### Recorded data
↓↓↓
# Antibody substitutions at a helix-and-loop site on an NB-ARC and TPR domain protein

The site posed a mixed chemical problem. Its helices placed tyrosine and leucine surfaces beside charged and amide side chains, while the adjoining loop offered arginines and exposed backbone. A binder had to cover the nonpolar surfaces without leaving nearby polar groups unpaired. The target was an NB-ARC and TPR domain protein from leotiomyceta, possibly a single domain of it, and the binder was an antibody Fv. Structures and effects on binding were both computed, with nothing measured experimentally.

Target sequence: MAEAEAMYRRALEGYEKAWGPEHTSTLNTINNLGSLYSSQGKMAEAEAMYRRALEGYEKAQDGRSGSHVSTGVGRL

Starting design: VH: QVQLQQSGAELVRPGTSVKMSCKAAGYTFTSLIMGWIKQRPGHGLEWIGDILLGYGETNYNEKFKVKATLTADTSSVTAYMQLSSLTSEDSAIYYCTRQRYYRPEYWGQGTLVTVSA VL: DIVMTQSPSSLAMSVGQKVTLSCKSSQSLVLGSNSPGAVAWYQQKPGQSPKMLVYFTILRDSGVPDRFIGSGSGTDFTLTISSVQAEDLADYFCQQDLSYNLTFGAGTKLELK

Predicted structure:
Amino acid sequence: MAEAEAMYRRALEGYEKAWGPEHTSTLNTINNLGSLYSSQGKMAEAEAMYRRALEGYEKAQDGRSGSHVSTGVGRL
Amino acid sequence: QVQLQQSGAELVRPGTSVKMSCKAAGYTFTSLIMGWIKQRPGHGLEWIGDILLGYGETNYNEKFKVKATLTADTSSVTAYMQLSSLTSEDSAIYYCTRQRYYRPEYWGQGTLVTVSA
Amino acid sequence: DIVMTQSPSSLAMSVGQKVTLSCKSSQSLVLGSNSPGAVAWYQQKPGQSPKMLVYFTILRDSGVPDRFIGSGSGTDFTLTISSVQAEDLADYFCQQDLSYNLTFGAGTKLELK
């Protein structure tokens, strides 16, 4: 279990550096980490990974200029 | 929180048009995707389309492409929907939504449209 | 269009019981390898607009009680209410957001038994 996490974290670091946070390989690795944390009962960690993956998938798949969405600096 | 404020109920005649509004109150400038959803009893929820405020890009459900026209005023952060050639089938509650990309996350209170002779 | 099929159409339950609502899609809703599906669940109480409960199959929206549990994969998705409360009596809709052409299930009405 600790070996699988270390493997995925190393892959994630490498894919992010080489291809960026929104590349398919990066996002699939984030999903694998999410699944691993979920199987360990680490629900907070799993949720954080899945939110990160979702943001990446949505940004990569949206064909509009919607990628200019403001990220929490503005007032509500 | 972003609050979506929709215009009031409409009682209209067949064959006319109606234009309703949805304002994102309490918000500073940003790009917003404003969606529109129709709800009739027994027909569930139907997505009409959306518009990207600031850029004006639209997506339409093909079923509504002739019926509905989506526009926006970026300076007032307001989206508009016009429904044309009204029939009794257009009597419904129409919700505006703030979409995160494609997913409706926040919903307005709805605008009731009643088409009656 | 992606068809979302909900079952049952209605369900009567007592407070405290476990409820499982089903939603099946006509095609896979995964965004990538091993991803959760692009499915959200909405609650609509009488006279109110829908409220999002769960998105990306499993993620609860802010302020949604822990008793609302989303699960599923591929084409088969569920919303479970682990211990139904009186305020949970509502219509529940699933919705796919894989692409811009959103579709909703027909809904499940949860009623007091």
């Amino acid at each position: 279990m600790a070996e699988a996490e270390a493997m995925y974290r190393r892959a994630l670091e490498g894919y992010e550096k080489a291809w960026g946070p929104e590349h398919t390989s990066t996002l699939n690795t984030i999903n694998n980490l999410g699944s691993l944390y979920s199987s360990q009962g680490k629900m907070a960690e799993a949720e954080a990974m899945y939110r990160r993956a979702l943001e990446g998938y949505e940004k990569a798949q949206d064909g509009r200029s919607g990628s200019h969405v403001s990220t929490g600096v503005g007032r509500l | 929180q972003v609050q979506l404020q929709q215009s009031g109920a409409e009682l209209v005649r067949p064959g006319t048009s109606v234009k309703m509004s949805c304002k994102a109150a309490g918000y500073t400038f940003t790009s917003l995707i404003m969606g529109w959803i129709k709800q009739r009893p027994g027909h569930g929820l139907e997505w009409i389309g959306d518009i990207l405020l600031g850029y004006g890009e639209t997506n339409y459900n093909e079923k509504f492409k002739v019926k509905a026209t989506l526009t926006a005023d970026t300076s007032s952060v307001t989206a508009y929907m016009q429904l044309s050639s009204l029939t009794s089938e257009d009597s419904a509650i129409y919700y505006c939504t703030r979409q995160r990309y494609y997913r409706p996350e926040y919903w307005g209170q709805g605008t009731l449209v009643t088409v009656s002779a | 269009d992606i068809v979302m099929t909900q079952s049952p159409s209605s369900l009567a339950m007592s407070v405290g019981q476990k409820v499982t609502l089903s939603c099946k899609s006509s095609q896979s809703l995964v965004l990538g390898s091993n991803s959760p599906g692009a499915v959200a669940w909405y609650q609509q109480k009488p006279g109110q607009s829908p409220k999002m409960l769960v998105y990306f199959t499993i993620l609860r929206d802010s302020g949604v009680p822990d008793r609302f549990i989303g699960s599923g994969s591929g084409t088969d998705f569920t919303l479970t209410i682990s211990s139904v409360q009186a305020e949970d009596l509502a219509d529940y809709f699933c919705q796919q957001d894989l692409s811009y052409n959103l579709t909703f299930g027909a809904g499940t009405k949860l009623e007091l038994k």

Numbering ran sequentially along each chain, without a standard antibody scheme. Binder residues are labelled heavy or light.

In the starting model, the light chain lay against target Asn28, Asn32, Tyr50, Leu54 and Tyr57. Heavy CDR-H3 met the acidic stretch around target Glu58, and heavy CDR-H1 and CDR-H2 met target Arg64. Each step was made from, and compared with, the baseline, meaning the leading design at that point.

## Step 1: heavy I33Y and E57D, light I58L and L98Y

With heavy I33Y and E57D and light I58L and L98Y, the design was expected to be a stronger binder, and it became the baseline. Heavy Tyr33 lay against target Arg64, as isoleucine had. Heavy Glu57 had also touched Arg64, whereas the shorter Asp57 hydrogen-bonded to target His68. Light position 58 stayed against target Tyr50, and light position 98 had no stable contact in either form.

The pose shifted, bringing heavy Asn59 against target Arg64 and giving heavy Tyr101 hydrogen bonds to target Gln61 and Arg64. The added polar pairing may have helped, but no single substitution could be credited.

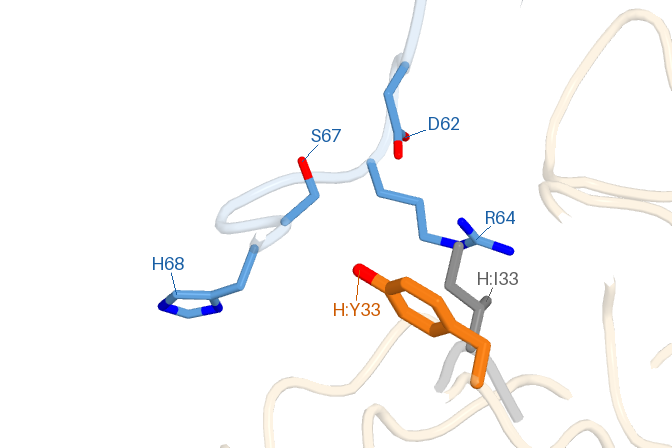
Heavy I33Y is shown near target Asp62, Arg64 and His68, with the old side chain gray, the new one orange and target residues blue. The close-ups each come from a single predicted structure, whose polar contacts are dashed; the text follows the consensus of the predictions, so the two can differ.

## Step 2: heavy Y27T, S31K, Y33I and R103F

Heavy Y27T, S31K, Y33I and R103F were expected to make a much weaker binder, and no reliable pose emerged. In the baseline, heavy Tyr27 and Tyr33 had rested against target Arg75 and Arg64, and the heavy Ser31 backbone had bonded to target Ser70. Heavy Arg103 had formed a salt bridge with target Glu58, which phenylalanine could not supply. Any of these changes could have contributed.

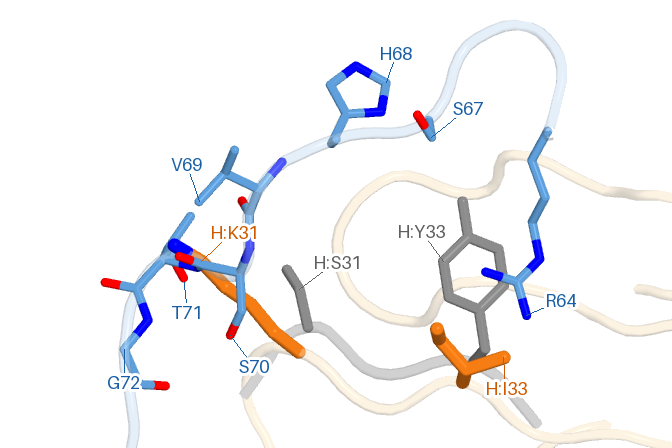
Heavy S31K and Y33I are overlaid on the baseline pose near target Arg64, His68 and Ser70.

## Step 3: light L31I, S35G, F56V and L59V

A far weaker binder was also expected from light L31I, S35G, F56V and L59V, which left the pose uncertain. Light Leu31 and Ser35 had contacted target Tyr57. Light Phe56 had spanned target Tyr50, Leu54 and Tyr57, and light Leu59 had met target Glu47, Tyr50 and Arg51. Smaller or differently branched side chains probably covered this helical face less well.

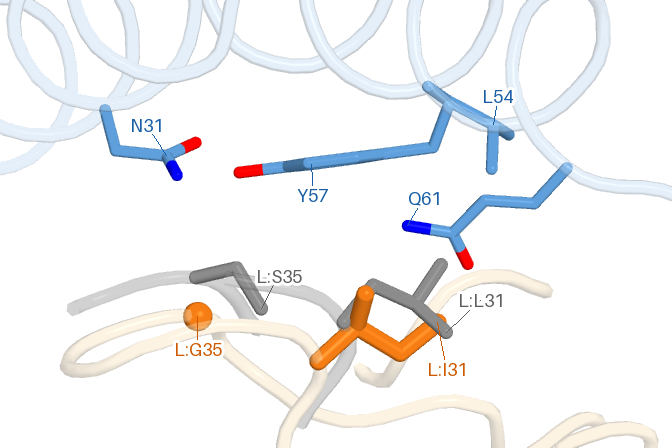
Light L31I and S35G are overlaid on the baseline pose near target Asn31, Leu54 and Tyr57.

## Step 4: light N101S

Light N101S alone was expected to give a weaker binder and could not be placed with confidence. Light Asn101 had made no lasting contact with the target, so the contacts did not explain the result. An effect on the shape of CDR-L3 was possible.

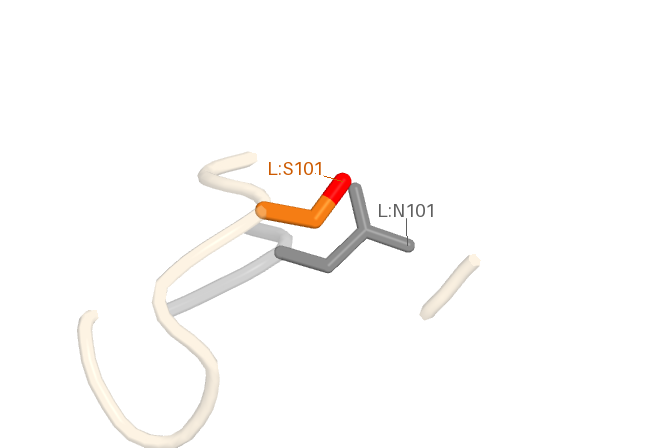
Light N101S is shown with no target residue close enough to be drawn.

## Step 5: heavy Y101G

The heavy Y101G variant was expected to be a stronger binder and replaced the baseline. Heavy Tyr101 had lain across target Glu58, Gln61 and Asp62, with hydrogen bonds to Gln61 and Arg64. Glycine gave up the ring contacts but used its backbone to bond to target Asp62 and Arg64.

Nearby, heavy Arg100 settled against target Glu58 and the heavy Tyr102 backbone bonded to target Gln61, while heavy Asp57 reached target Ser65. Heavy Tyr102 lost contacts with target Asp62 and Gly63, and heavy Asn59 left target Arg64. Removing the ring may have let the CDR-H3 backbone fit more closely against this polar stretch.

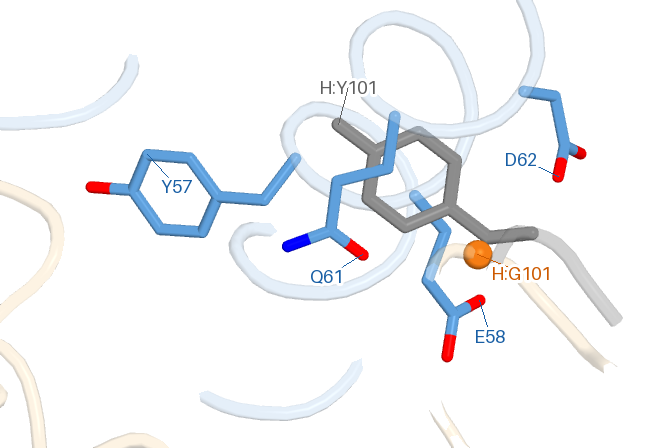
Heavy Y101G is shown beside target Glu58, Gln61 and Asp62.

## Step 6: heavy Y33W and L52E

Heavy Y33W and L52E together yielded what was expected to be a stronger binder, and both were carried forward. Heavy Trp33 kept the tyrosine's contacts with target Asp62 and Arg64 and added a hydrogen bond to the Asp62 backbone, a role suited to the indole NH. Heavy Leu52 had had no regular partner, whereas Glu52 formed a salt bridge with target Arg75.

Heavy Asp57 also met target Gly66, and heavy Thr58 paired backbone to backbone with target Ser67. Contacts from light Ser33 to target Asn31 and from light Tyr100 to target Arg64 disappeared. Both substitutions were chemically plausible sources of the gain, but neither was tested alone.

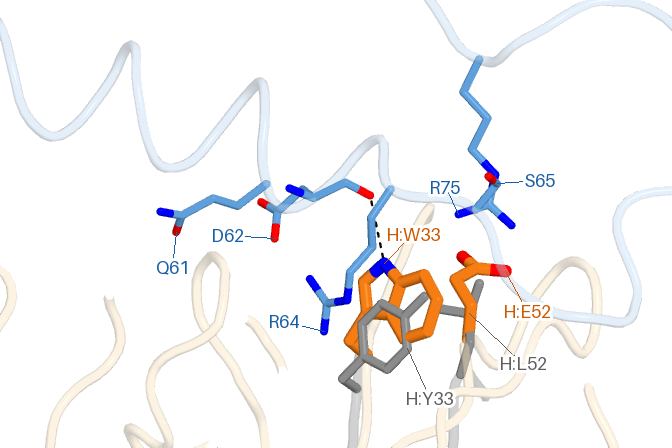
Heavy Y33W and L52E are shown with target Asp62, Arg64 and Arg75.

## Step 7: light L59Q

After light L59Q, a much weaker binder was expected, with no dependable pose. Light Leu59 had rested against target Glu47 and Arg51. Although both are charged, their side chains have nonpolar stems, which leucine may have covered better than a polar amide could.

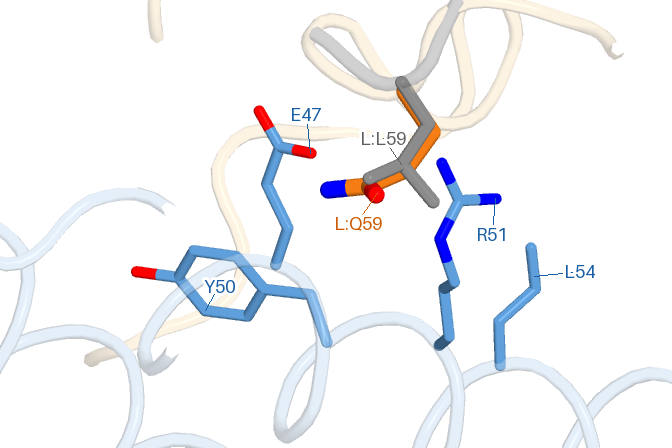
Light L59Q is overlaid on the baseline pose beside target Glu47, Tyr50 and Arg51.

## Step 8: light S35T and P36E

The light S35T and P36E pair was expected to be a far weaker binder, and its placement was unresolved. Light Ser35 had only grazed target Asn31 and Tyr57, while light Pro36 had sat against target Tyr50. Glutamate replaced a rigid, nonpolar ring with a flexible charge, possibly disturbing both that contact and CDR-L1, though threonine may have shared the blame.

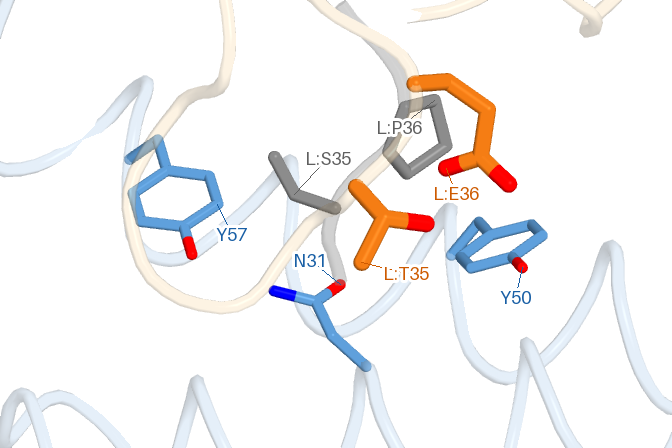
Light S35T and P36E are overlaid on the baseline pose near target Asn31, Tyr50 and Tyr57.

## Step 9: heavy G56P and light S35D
↑↑↑
### WHAT YOU SHOULD DO
Above are some records. Output exactly the lines from the one that contains "Heavy S31K and" to the one that contains "## Step 4: light N101S", keeping both, and omit the pictures.

### FINAL ANSWER
Heavy S31K and Y33I are overlaid on the baseline pose near target Arg64, His68 and Ser70.

## Step 3: light L31I, S35G, F56V and L59V

A far weaker binder was also expected from light L31I, S35G, F56V and L59V, which left the pose uncertain. Light Leu31 and Ser35 had contacted target Tyr57. Light Phe56 had spanned target Tyr50, Leu54 and Tyr57, and light Leu59 had met target Glu47, Tyr50 and Arg51. Smaller or differently branched side chains probably covered this helical face less well.

Light L31I and S35G are overlaid on the baseline pose near target Asn31, Leu54 and Tyr57.

## Step 4: light N101S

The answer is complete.